## [TASK GOAL]
Take from the entries below the stretch from the line with "Y28R replaces a" through the line with "E57D shortens an", and return it exactly, leaving the pictures out.
++++ DATA TO EXAMINE ++++
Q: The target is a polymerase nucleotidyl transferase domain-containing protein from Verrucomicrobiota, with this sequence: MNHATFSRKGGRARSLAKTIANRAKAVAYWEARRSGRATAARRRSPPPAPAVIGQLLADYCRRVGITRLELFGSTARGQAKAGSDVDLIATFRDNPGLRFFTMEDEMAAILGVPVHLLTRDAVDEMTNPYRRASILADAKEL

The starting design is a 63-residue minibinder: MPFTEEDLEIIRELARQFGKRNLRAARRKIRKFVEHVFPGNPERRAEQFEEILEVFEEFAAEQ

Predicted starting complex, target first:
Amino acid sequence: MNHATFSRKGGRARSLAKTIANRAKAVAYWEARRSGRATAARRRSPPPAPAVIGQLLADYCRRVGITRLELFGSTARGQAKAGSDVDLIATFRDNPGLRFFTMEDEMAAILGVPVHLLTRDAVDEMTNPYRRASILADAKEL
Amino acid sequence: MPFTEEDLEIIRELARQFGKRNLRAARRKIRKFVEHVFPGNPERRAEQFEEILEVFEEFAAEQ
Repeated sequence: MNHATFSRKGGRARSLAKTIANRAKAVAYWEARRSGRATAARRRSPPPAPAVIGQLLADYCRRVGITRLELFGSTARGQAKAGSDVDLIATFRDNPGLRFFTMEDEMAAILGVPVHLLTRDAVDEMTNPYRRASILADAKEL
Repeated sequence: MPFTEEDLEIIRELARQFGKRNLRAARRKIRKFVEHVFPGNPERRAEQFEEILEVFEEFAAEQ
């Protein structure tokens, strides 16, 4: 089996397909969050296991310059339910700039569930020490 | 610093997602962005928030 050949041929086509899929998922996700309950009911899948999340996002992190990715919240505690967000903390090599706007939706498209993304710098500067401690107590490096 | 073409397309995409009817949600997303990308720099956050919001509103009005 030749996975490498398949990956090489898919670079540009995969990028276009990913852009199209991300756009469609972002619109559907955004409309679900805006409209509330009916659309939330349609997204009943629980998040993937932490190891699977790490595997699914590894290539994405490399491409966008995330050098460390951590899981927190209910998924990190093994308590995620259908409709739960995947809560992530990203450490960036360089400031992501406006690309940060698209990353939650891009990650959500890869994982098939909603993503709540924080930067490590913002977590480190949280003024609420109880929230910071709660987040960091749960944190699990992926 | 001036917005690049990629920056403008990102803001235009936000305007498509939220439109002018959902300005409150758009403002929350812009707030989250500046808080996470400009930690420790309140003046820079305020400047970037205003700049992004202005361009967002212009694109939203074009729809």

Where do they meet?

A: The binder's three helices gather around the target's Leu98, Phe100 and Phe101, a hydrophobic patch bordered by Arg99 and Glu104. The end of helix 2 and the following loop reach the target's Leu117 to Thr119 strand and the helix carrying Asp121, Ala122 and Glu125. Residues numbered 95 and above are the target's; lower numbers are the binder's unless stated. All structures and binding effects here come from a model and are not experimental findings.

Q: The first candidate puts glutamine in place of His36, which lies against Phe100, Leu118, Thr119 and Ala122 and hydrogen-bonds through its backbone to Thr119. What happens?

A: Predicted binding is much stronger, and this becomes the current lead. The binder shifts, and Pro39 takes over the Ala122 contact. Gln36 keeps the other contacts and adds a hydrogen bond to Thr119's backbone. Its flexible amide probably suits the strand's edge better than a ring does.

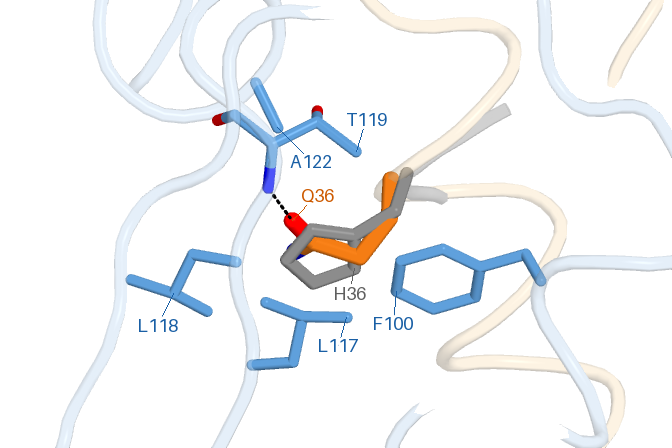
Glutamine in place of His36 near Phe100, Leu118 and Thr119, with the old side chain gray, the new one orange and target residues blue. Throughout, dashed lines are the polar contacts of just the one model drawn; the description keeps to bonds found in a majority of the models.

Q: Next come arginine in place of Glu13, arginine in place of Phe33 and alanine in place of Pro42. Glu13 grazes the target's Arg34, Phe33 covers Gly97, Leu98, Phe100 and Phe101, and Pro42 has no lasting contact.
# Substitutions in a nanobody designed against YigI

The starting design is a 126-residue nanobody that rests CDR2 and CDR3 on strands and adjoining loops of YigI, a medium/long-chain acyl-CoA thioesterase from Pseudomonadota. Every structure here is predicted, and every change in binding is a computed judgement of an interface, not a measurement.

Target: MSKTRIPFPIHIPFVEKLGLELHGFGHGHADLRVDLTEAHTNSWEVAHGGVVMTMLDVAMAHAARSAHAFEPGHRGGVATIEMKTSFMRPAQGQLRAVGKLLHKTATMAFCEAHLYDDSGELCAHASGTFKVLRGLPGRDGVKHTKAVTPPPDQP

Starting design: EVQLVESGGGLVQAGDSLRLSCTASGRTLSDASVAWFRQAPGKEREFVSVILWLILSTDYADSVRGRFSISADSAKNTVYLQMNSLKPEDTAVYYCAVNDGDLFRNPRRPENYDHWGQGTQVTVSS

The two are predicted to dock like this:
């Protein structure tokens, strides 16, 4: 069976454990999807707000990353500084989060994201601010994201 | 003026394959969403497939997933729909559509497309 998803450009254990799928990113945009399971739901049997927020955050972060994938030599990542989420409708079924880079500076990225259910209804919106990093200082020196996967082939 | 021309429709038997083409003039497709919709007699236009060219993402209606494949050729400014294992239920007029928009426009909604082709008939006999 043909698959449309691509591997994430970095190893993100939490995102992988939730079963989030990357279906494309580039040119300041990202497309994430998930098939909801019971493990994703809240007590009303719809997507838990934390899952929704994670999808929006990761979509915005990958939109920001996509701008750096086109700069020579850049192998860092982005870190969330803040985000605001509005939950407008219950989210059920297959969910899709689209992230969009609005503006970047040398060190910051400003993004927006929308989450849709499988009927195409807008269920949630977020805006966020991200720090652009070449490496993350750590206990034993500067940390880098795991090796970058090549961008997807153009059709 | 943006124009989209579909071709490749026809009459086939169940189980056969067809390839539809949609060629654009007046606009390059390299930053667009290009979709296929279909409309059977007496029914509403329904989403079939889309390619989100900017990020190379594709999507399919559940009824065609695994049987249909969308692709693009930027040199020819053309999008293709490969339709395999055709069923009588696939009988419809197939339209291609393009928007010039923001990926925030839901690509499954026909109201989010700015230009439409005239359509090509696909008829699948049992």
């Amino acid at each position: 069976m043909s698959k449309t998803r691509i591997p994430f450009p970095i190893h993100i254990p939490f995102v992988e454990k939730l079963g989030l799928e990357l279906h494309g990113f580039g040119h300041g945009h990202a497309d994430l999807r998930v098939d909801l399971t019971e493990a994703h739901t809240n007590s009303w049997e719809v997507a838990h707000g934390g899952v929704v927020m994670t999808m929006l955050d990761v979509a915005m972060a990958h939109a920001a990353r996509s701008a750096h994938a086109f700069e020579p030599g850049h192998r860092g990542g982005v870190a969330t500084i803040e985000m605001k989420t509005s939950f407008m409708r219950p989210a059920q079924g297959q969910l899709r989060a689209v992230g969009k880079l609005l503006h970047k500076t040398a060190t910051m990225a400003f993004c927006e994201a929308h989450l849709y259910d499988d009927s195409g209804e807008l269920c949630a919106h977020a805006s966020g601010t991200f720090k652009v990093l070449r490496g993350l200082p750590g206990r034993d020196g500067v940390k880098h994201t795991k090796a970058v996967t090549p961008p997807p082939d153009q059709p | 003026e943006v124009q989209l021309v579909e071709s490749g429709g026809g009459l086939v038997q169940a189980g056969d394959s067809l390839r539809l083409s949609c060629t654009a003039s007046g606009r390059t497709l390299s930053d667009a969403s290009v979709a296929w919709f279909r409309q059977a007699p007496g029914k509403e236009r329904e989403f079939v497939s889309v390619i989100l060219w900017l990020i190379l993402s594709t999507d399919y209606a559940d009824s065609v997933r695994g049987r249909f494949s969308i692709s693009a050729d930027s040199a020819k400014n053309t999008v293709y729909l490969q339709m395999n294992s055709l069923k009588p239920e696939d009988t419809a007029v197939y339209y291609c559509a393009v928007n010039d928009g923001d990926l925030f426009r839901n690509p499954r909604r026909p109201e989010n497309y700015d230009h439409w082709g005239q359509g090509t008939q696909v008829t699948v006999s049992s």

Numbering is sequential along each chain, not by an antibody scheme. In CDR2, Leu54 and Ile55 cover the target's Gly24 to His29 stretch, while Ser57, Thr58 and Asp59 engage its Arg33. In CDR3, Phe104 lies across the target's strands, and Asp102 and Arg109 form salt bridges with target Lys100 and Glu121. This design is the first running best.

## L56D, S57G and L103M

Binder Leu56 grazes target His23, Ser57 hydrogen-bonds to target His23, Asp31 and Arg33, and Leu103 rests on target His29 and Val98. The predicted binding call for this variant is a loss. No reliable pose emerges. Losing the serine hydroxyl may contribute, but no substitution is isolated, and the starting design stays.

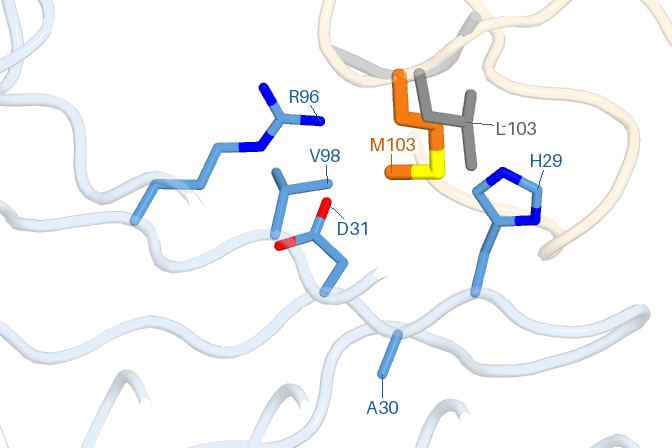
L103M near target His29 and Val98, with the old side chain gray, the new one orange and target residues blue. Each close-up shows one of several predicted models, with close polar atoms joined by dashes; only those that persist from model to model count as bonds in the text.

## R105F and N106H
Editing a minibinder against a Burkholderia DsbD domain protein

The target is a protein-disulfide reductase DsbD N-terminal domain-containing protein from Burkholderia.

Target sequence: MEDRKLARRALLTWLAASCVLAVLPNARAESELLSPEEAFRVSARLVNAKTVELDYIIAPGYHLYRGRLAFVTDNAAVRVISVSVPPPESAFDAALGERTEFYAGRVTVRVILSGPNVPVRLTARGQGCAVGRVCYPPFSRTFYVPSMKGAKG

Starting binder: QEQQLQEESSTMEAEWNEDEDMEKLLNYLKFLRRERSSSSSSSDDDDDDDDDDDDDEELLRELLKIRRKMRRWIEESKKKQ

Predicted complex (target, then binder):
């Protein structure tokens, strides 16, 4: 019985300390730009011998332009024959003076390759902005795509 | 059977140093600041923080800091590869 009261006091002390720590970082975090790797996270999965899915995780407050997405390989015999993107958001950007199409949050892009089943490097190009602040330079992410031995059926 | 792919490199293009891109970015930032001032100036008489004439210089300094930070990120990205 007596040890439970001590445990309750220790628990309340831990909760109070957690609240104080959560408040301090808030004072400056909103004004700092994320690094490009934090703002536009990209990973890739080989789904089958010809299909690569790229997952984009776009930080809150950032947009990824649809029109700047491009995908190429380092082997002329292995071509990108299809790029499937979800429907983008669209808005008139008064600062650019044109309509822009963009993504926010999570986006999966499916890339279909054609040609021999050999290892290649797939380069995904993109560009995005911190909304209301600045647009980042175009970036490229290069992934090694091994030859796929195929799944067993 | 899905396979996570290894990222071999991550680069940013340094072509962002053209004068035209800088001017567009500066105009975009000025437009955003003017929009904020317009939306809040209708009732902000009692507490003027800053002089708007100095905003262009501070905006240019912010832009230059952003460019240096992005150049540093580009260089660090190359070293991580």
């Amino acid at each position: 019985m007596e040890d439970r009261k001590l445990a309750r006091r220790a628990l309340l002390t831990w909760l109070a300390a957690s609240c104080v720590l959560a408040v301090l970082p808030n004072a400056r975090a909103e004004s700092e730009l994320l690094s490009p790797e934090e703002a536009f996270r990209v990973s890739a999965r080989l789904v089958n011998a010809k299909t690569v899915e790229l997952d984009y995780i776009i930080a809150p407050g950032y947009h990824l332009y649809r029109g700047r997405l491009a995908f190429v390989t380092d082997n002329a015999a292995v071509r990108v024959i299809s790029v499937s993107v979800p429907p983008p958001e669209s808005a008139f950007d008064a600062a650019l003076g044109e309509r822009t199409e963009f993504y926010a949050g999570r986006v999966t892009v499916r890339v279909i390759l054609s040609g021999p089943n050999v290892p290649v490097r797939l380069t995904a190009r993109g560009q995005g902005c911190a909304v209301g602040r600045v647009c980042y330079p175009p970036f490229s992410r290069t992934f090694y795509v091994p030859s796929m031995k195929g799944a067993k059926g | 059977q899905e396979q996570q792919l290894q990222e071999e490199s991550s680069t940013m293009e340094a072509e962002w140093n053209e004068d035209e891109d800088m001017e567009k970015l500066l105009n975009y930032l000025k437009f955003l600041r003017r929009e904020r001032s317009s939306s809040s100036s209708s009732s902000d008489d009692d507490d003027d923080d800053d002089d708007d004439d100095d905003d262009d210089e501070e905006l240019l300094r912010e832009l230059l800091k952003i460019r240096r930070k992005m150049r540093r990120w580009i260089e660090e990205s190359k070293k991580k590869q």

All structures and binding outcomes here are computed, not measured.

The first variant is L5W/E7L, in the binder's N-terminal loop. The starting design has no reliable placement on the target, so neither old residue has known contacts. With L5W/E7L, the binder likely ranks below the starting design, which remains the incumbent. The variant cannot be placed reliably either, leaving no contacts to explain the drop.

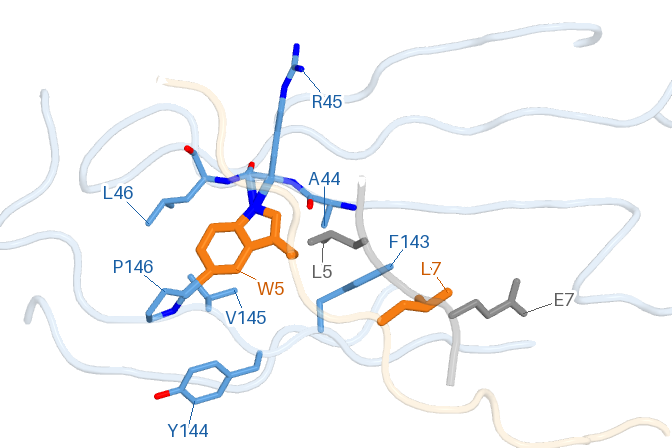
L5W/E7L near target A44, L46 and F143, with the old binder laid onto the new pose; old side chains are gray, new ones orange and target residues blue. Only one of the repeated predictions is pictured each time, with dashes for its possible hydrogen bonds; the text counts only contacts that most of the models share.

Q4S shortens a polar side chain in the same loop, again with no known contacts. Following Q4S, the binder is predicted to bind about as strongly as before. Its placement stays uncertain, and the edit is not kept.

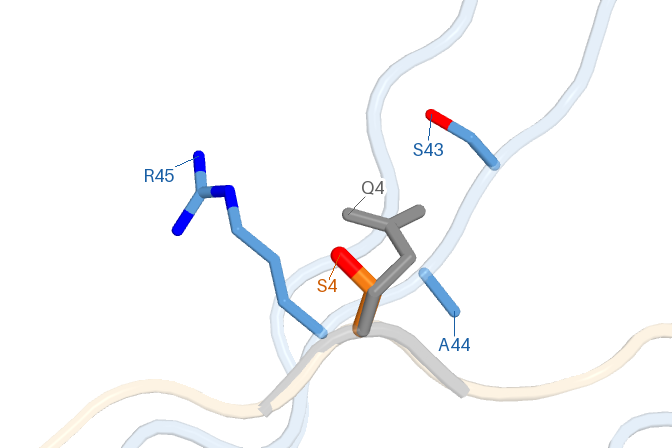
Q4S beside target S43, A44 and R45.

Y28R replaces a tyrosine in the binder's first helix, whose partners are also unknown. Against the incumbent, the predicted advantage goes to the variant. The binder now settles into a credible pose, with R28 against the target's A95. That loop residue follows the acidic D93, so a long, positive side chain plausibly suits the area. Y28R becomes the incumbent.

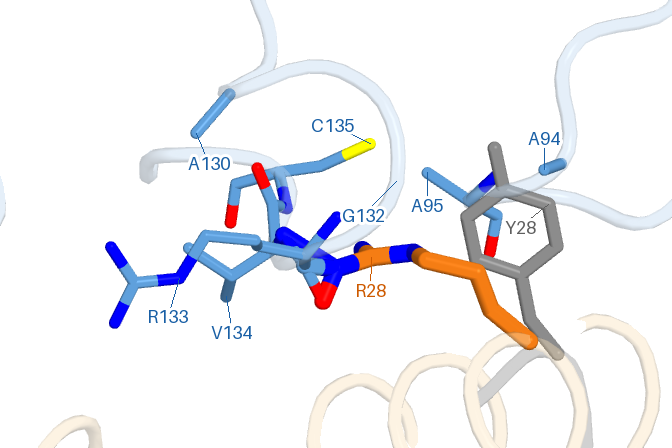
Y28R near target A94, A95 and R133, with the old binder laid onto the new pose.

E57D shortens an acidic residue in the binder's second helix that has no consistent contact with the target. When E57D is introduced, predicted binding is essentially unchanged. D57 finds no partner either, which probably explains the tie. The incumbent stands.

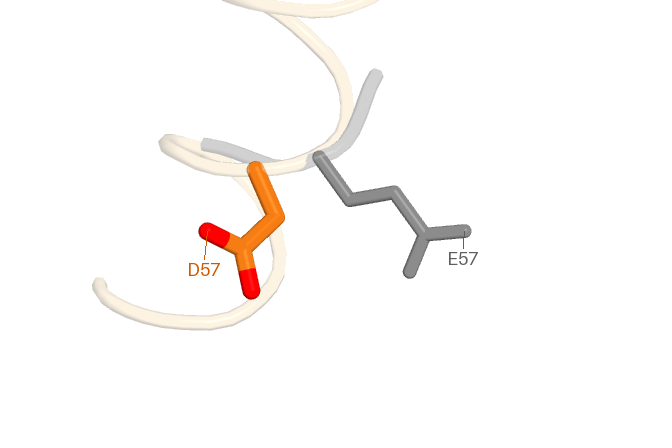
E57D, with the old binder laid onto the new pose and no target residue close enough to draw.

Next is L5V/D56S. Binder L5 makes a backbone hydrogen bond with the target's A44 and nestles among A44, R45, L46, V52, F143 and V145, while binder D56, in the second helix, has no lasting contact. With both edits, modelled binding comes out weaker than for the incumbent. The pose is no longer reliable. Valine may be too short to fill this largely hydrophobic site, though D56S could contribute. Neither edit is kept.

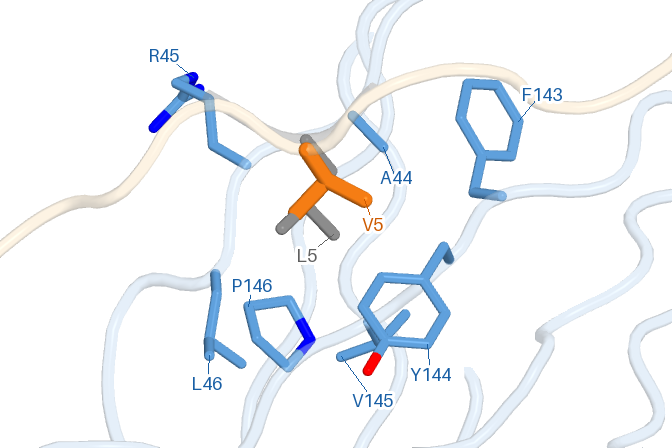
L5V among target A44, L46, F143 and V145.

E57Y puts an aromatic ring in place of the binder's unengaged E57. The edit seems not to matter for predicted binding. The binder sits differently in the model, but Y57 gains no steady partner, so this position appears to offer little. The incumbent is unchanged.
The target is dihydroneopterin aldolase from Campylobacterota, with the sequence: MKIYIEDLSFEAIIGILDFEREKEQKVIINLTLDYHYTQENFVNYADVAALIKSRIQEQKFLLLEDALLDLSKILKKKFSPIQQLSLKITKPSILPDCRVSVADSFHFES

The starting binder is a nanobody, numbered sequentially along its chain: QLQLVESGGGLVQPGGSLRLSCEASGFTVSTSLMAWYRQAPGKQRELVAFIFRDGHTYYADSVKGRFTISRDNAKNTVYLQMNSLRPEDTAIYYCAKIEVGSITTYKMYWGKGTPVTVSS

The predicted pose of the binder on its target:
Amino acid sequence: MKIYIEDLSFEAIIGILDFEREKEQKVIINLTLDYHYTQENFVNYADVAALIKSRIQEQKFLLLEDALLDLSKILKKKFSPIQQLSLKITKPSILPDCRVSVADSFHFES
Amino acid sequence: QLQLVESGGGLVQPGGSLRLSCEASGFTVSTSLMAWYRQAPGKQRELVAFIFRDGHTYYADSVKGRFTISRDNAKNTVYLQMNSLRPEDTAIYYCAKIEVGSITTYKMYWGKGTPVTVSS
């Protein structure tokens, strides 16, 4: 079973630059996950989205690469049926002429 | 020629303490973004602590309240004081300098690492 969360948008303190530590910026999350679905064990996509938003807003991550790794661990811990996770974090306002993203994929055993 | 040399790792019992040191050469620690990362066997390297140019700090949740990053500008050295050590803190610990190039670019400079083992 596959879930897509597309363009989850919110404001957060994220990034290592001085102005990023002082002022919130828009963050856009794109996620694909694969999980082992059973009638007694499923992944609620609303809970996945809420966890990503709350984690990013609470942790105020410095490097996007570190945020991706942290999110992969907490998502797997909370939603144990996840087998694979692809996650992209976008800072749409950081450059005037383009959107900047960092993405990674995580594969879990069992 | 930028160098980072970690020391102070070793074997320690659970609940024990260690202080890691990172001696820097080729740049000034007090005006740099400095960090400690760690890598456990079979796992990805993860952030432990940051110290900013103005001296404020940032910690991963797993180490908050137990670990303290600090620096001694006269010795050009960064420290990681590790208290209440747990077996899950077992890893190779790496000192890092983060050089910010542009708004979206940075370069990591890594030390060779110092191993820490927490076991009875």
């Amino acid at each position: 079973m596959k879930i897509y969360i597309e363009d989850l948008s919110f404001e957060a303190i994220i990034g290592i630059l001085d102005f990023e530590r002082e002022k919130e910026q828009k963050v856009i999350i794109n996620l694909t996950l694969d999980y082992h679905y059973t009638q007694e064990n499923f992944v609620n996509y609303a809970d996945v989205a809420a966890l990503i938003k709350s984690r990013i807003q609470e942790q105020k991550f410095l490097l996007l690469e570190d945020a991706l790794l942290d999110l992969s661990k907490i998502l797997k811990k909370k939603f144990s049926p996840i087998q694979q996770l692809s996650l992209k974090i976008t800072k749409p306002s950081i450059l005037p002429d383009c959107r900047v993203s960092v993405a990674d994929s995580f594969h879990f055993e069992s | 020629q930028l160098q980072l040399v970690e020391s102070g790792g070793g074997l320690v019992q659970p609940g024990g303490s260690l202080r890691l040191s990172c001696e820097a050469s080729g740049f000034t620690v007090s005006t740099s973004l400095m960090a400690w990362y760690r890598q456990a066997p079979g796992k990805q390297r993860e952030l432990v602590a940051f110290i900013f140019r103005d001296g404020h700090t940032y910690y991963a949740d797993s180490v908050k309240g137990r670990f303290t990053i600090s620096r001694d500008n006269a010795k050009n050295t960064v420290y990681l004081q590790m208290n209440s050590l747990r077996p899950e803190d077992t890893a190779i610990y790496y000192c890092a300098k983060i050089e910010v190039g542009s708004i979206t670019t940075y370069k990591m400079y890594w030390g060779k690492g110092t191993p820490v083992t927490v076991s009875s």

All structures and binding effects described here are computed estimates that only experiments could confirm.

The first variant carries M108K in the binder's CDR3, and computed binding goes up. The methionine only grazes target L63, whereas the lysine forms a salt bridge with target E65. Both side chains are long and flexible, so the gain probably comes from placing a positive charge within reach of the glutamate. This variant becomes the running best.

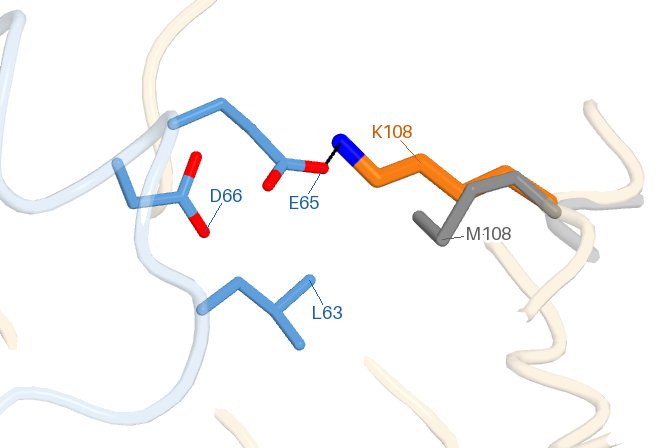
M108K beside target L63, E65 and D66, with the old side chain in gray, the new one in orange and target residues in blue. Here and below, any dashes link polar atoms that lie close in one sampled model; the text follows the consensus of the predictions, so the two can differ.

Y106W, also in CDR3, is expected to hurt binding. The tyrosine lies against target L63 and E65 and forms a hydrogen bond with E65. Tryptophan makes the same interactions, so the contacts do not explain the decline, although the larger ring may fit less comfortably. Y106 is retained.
++++
## [ANSWER]
Y28R replaces a tyrosine in the binder's first helix, whose partners are also unknown. Against the incumbent, the predicted advantage goes to the variant. The binder now settles into a credible pose, with R28 against the target's A95. That loop residue follows the acidic D93, so a long, positive side chain plausibly suits the area. Y28R becomes the incumbent.

Y28R near target A94, A95 and R133, with the old binder laid onto the new pose.

E57D shortens an acidic residue in the binder's second helix that has no consistent contact with the target. When E57D is introduced, predicted binding is essentially unchanged. D57 finds no partner either, which probably explains the tie. The incumbent stands.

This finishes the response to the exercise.